As many of our readers are likely aware, last week the Supreme Court agreed to hear a second False Claims Act (FCA) issue this term. Having previously accepted and heard argument on a case concerning the government’s authority to dismiss an FCA whistleblower case after declining to intervene, the Court has now granted certiorari to hear two cases addressing what constitutes a “knowing” violation of the FCA. Hanging in the balance is the fate of two lower court decisions that endorsed a powerful defense to FCA liability.

The specific issue that the Justices have now agreed to hear is whether a defendant’s “objectively reasonable” interpretation of ambiguous statutory language presents a cognizable defense to the “knowledge” element for liability under the FCA. The Supreme Court actually received petitions for writs in certiorari in four cases raising this same question, but as of last Friday, the high court has only agreed to hear two of these cases: U.S. ex rel. Tracy Schutte v. SuperValu, Inc. and U.S. ex rel. Thomas Proctor v. Safeway, Inc. (The other two cases in which the petitions for writs of certiorari are still pending are Troy Olhausen v. Arriva Medical, LLC et al. and U.S. ex rel. Deborah Sheldon v. Allergan Sales, LLC.)

The Supreme Court’s decision to take up the SuperValu and Safeway cases is big news to stakeholders across the FCA bar, because they recognize a potential “ambiguity” defense to FCA liability. Specifically, the Seventh Circuit held in SuperValu and Safeway that a defendant can avoid FCA liability based on failure to comply with a federal program requirement so long as the defendant can demonstrate an “objectively reasonable” interpretation of the requirement it is accused of violating – even if that interpretation was not held at the time of the conduct. In the view of the Department of Justice (DOJ), a Supreme Court decision affirming SuperValu and Safeway would potentially permit defendants to escape liability for conduct they in fact know to violate the FCA. Perhaps not surprisingly, the FCA defense bar views these cases as recognizing a legitimate and important defense for defendants facing potentially massive FCA exposure in cases where they are accused of violating murky regulatory requirements for which there is no agency guidance. We will cover these cases in more detail in a future publication.

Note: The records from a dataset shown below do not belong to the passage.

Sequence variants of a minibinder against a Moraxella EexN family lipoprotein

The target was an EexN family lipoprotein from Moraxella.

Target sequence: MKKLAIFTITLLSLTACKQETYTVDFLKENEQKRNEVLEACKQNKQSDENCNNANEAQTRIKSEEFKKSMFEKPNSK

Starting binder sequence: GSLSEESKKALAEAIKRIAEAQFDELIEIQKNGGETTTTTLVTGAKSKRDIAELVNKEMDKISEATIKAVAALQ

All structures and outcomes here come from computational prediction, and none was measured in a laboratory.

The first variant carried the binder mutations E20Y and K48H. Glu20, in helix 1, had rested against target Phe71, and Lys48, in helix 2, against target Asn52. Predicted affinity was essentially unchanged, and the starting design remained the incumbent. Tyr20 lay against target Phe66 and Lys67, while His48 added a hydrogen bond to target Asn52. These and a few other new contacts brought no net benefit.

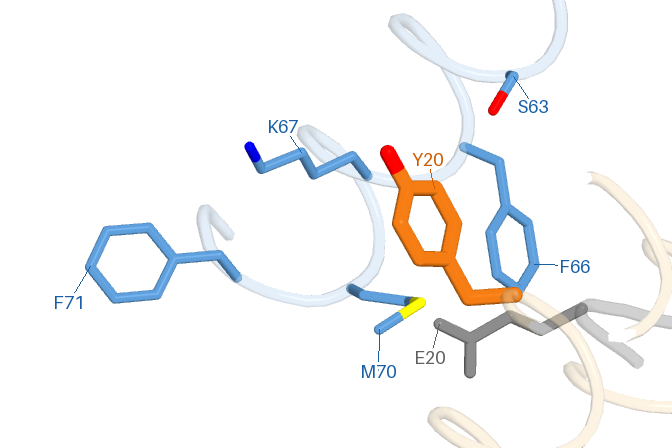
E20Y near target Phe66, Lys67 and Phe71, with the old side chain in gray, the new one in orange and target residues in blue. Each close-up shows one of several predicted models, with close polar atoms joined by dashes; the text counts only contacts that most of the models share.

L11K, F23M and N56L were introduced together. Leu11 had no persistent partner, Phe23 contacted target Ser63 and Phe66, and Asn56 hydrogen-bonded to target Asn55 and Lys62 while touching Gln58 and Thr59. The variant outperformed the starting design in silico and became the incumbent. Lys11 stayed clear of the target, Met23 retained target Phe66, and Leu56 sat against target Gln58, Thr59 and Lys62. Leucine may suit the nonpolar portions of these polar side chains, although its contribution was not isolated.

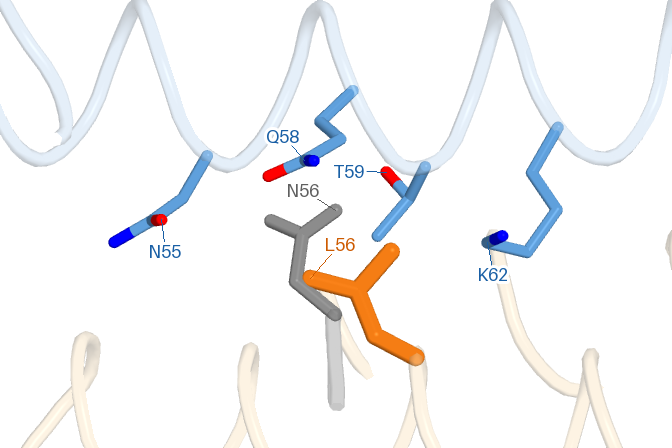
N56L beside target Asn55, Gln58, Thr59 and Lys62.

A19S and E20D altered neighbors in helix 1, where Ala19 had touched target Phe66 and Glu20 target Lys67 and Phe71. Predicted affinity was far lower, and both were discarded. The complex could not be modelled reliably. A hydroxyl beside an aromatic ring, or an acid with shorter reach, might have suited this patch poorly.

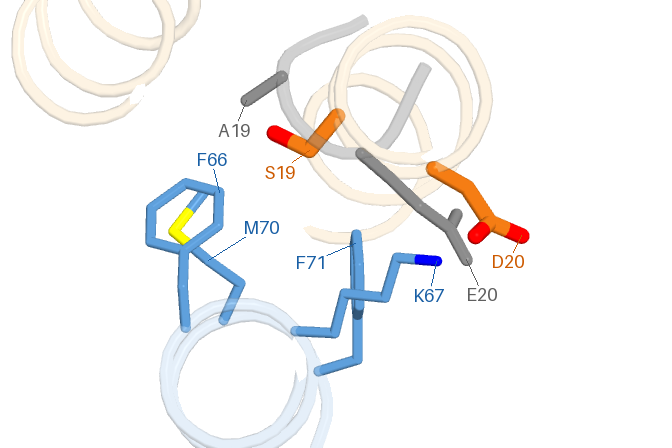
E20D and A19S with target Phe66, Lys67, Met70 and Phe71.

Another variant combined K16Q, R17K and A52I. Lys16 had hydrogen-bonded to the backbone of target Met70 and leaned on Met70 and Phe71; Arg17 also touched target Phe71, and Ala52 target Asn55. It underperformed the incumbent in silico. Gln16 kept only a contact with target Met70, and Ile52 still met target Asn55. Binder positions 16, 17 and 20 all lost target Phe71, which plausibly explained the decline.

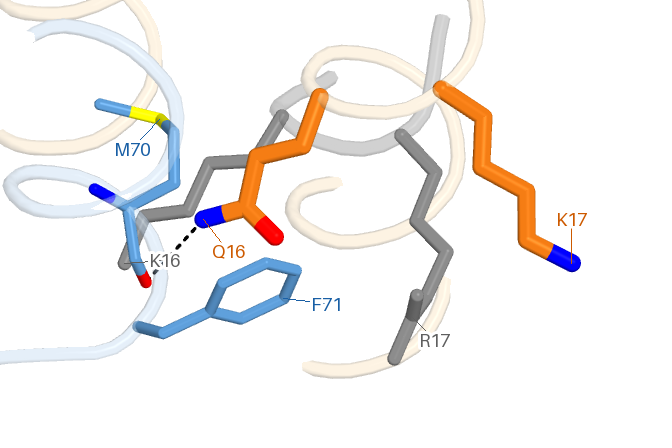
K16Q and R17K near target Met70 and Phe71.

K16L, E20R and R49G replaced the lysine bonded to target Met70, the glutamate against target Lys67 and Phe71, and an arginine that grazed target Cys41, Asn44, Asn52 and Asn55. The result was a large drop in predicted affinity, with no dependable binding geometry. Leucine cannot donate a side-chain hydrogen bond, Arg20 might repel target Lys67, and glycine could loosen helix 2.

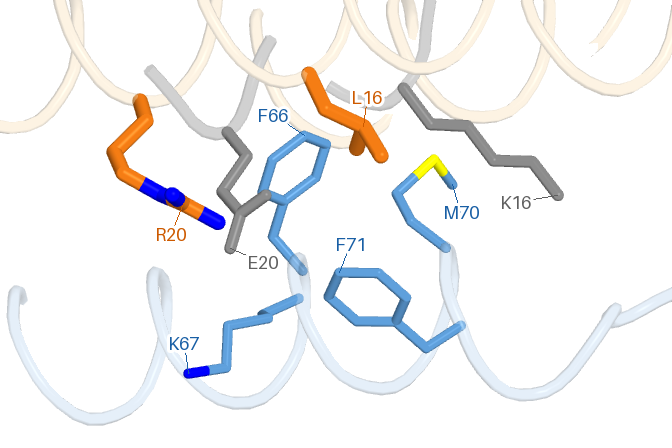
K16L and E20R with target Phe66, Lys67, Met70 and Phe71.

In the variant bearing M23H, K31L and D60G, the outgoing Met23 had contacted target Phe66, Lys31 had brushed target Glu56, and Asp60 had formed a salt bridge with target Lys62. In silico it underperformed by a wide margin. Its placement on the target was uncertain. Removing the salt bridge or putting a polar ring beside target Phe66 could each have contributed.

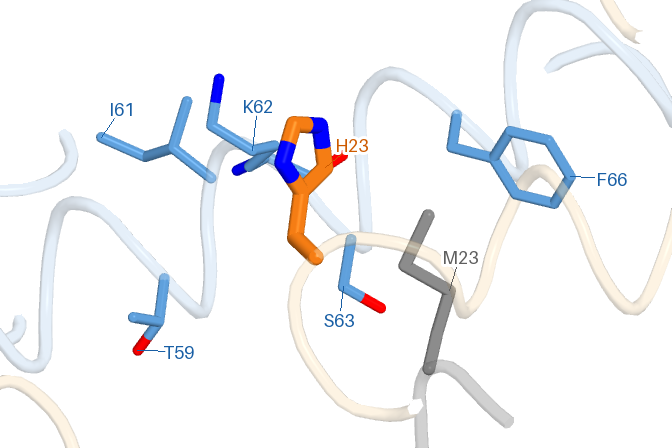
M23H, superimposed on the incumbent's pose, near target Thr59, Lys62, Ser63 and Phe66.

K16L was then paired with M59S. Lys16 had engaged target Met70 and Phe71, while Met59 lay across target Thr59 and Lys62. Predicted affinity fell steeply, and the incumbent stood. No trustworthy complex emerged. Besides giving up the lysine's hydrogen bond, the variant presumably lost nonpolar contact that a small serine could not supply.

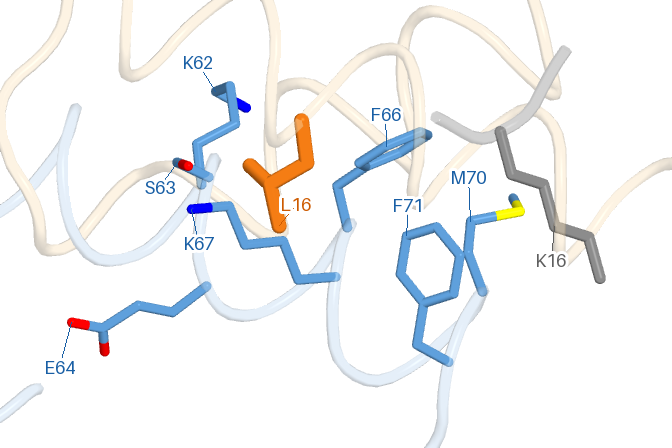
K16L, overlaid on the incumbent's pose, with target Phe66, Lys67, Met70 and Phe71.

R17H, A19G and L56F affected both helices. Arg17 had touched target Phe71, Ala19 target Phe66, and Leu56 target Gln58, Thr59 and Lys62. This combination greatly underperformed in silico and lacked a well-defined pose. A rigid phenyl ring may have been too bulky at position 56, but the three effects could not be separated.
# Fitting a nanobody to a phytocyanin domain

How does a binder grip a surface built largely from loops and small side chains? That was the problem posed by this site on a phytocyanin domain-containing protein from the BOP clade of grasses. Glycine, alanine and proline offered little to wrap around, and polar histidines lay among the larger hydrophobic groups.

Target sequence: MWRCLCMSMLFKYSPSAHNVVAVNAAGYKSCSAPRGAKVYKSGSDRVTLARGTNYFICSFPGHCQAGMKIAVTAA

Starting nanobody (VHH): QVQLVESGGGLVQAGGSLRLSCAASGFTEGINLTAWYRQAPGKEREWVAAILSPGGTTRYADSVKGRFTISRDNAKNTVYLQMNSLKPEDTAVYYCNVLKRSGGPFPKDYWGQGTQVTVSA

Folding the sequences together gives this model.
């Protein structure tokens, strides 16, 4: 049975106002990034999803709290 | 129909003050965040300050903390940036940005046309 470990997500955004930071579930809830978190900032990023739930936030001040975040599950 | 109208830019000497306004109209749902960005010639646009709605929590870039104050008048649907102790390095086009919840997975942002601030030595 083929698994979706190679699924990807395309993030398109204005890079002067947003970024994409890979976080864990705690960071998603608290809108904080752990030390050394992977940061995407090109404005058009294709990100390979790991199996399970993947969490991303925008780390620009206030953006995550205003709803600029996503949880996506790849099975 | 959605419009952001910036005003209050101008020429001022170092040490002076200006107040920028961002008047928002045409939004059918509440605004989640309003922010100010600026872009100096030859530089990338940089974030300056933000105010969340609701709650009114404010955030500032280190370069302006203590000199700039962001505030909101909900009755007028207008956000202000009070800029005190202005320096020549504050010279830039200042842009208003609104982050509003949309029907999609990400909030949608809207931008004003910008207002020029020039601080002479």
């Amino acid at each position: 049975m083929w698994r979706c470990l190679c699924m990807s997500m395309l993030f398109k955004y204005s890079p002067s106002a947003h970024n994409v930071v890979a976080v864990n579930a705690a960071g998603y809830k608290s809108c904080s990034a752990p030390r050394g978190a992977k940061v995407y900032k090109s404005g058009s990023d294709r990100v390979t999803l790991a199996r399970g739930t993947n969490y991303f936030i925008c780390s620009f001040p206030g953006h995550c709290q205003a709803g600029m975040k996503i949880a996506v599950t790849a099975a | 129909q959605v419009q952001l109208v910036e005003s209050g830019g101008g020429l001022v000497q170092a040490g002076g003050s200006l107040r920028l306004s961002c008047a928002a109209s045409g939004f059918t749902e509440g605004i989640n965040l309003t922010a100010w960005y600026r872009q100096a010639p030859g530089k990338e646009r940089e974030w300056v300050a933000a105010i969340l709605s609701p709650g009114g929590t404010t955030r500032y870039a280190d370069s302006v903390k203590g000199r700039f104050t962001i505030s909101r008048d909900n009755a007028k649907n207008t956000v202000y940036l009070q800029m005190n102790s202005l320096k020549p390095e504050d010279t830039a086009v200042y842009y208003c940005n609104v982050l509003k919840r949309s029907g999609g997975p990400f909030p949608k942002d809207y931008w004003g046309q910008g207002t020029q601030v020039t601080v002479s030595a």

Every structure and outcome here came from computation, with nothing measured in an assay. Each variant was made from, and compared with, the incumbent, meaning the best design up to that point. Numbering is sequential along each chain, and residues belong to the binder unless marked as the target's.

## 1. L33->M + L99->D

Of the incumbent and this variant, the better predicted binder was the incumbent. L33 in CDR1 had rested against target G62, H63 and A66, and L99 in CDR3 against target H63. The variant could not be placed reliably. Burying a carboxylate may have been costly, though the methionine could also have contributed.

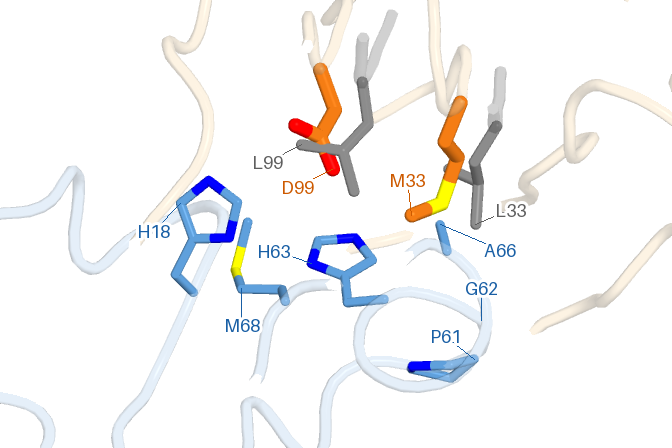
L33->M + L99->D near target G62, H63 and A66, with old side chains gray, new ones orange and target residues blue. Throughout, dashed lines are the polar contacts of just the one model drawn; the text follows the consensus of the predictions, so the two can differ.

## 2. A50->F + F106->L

The decision to grant certiorari in SuperValu and Safeway follows on the heels of the argument in U.S. ex rel. Jesse Polansky v. Executive Health Resources, the case in which the Court is addressing the review standard applicable to the government’s authority to dismiss FCA qui tam cases after declining to intervene. The Justices heard oral argument in Polansky in December and are likely to rule within the next few months. We will also cover this case in more detail in a future publication.